Africa-Press – Eswatini. Miccah Nkabinde, the Eswatini National Provident Fund(ENPF) General Manager Operations says, civil servants will enjoy a better life with two(2) pensions after joining the proposed multibillion Eswatini National Pension Fund(ENPF).
Speaking this week, the ENPF General Manager-Operations calmed down fears suggesting that, the proposed Eswatini National Pension Bill 2025 could weaken existing pensions or force workers to “throw away their money.”
But instead, Nkabinde said the proposed conversion or reform is forward-looking and designed to add another layer of protection while strengthening retirement security for every economically active liSwati, including civil servants.
“This is about securing dignity, expanding coverage, and making sure every worker retires with more, not less,” he said.
The Eswatini National Pension Bill 2025, currently before Parliament, has ignited intense debate across the country with some claiming the conversion could undermine the Public Service Pension Fund (PSPF), create massive deficits or force civil servants to “throw away their money.”
Concerns were also raised questioning if the conversion “marks the end of lump-sum pay-outs”, restrictions on benefits or even the collapse of the occupational pension system.
But the Eswatini National Provident Fund General Manager Operations dismissed these concerns saying, they were misinformed.
“This is not about reducing benefits, it’s about strengthening retirement security. Civil servants will be better off, not worse off under the proposed National Pension Scheme. Two Layers of Retirement Security. The Bill proposes conversion of ENPF into a universal Eswatini National Pension Fund (NPF). Rather than replacing occupational pension schemes such as the PSPF, it adds a second layer of protection”, he said.
On another note, Nkabinde described the proposed conversion of the Provident Fund into a National Pension Fund as complementary and that, it must not be viewed as a competing entity to the Public Service Pension Fund. He said ccupational funds like the PSPF remain employer-based and continue to provide pensions based on salaries.
But the National Pension Fund covers all economically active emaSwati, including those in the informal sector, seasonal workers, and the self-employed.
As a result, Nkabinde said at retirement, a civil servant will draw two(2) pensions, one from the PSPF and another from the ENPF adding that, in the event of death, dependents will receive survivors’ benefits from both.

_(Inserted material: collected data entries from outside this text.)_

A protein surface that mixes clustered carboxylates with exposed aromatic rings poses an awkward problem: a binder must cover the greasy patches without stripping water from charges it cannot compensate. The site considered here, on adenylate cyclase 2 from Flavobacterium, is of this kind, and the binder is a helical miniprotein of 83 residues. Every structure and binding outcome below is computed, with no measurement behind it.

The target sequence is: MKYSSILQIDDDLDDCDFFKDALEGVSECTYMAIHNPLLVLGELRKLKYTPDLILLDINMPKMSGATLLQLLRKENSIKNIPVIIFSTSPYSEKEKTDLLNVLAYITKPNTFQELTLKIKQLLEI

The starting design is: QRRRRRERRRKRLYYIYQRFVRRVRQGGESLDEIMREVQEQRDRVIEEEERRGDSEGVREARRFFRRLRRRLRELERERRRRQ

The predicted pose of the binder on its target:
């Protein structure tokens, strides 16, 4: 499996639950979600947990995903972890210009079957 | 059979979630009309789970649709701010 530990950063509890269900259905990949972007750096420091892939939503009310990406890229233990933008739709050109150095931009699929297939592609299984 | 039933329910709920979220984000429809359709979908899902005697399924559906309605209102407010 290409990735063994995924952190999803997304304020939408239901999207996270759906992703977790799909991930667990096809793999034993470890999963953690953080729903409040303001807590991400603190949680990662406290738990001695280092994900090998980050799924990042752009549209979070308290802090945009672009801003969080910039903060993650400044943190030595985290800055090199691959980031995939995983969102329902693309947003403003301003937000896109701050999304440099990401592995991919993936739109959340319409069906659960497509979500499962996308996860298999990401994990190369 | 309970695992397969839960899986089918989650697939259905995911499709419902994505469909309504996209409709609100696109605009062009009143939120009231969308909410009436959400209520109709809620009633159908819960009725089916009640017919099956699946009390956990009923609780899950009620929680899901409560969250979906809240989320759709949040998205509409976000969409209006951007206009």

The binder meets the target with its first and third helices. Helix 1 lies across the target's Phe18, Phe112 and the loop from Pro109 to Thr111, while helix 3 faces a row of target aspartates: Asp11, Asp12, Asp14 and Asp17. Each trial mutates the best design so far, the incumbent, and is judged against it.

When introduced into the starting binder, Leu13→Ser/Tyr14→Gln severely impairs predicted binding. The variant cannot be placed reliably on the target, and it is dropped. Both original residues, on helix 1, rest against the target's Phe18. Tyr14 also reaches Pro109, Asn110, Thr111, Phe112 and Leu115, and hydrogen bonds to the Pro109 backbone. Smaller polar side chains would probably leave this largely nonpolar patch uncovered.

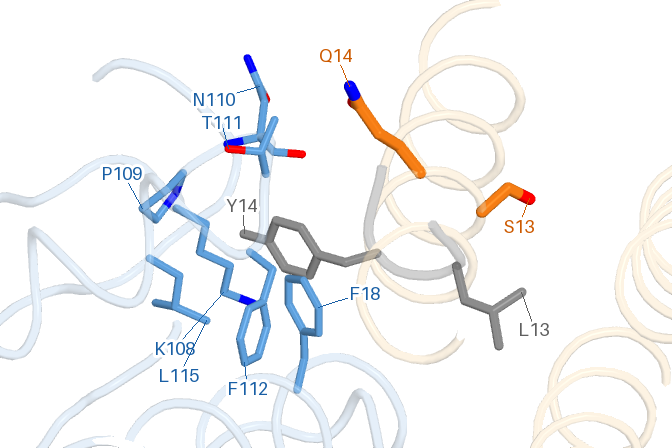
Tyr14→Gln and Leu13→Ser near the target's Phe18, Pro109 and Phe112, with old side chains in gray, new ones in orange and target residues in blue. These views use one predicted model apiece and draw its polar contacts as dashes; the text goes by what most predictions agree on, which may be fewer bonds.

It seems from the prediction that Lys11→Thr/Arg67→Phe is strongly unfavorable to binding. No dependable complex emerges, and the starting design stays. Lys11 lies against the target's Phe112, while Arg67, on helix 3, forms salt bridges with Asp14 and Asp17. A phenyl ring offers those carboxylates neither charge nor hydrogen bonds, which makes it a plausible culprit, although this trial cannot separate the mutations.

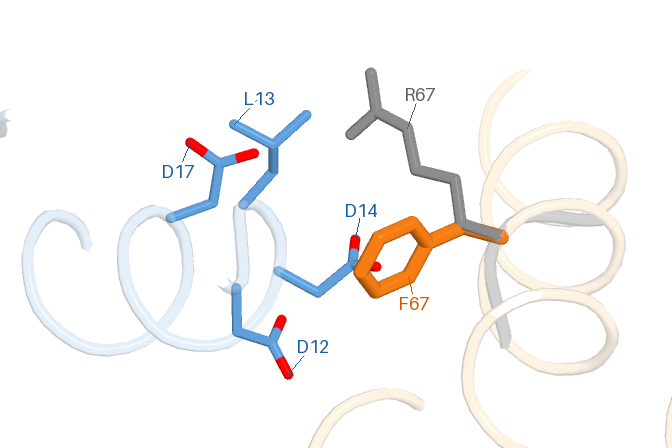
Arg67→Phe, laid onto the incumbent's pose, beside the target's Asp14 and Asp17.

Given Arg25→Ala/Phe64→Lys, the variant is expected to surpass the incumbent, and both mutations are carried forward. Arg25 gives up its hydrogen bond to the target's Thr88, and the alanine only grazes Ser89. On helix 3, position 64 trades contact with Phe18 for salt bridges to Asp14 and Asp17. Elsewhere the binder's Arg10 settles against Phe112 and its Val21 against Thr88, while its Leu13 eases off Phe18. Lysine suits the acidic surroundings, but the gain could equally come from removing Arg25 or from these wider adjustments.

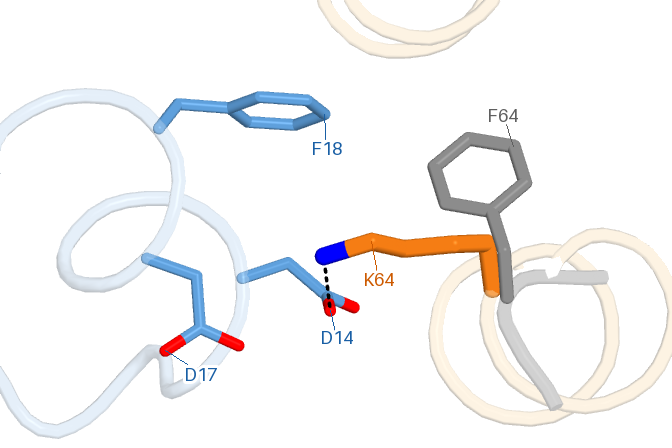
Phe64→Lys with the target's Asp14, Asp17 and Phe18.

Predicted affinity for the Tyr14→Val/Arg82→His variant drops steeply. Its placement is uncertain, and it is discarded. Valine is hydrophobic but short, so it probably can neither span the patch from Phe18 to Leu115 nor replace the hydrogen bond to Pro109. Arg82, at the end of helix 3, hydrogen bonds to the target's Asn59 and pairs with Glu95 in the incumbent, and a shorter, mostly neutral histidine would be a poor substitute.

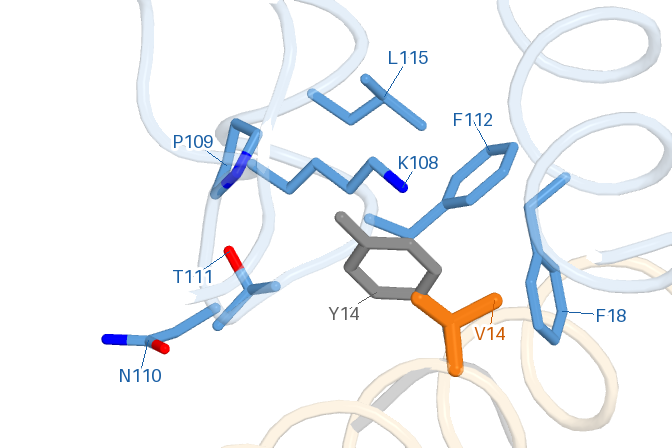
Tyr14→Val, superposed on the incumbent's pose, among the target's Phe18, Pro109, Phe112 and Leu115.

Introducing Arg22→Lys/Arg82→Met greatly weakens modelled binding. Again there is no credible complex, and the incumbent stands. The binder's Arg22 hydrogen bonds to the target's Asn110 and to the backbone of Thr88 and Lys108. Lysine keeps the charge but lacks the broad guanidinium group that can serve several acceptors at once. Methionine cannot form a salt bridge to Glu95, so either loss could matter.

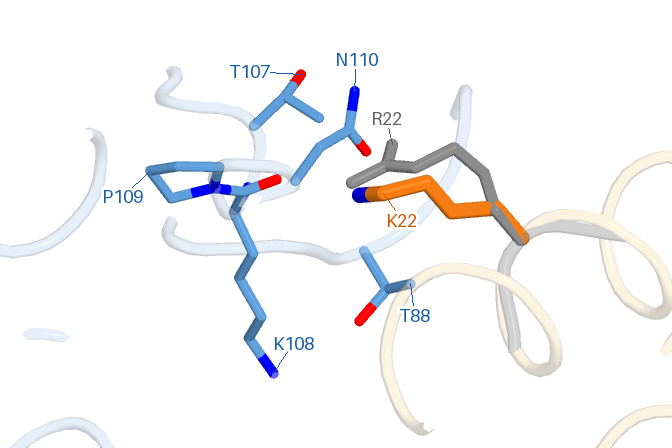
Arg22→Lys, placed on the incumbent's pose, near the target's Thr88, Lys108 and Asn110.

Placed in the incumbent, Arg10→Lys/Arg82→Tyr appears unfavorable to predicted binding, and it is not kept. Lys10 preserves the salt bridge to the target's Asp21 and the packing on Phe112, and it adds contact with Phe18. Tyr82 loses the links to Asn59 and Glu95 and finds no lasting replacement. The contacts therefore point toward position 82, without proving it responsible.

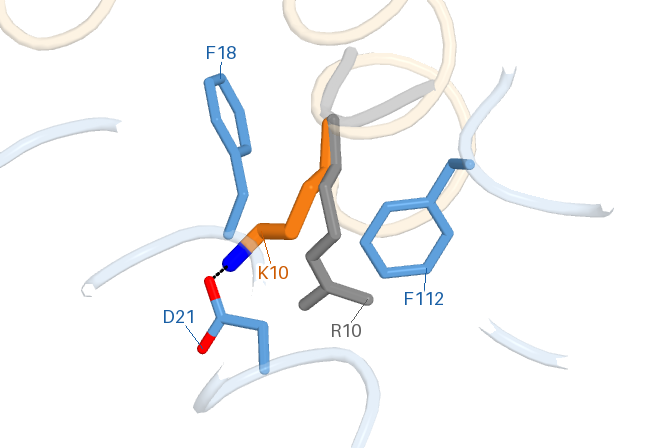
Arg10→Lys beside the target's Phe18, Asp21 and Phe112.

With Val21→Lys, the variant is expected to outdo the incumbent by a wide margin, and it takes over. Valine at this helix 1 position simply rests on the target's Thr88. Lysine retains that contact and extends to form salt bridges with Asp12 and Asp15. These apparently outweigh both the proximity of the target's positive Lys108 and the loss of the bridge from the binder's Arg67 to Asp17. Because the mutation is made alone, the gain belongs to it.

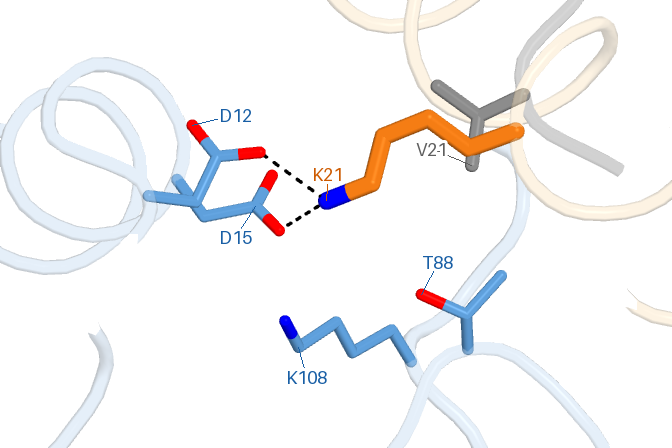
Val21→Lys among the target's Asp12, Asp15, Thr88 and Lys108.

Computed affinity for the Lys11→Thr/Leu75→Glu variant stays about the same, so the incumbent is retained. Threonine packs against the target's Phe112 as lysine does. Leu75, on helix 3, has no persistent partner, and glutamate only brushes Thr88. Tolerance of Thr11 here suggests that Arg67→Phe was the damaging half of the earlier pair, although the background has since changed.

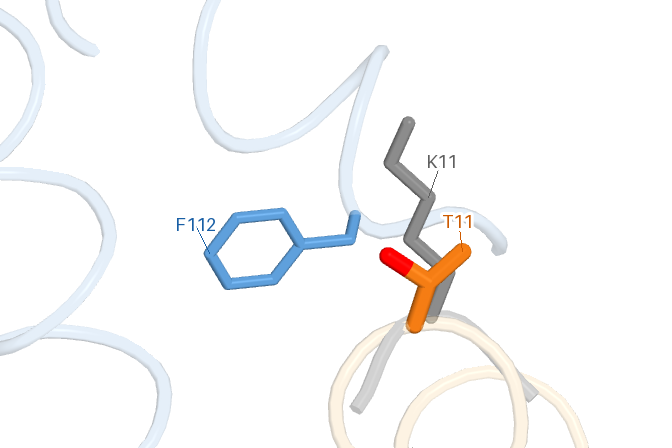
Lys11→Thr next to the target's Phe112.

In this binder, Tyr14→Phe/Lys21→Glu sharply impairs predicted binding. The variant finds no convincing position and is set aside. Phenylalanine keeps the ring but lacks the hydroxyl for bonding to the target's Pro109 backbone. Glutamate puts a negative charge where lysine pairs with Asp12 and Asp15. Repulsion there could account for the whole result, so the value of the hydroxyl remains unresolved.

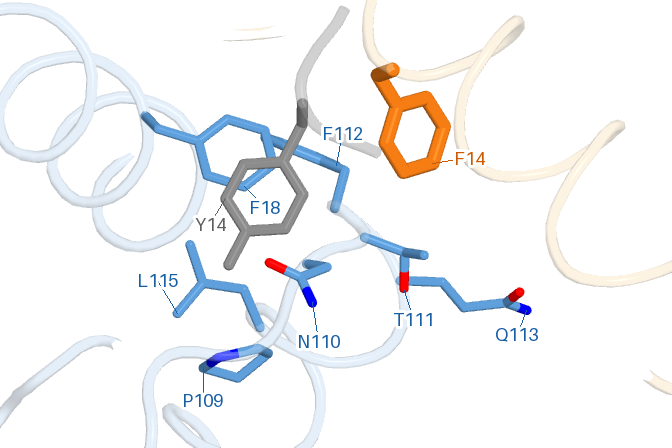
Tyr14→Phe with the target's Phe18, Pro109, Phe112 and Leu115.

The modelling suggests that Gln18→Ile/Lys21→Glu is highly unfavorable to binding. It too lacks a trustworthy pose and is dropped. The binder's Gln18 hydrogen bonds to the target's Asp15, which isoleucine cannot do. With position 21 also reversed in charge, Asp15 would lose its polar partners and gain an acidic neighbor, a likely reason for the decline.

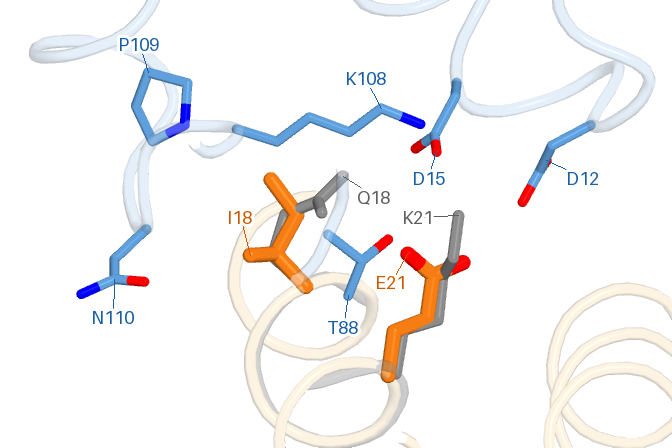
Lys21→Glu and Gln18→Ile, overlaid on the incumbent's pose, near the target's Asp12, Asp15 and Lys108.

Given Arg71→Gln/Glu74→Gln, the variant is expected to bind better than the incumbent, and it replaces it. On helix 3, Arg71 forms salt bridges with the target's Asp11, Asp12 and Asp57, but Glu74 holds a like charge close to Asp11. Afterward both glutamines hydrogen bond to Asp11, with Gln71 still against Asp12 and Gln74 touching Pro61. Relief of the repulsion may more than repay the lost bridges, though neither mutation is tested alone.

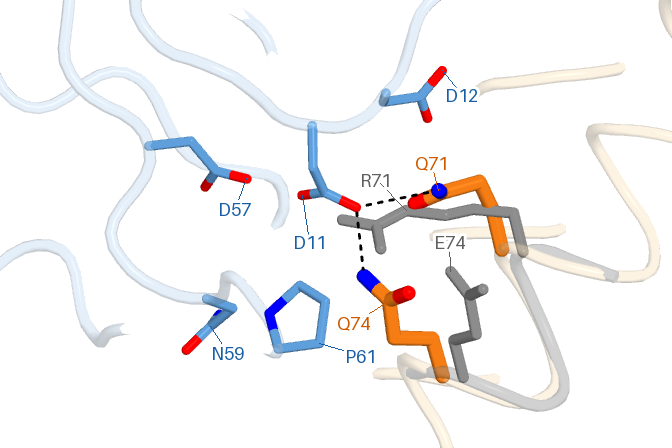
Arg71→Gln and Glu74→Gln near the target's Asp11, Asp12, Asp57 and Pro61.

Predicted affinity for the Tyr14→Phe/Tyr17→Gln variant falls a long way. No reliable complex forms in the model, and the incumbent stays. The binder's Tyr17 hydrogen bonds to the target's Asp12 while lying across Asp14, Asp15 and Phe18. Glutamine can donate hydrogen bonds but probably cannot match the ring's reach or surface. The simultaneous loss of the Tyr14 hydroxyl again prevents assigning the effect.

“This is about complementarity, not competition.The National Pension Fund strengthens what already exists by ensuring broader coverage and higher combined benefits,” he said.
When addressing the fear of collapse of the PSPF, the General Manager Operations said, ENPF will collect a smaller amount of money from civil servants’ salaries and the larger amount will go to the PSPF.
“Contributions to ENPF are capped. For example; on a salary of E10, 000, only E400 goes to ENPF while the rest stays with the PSPF. On a salary of E15,000, E400 goes to ENPF and E2,600 stays with PSPF. The occupational fund still retains the bulk of contributions,” said the ENPF General Manager Operations.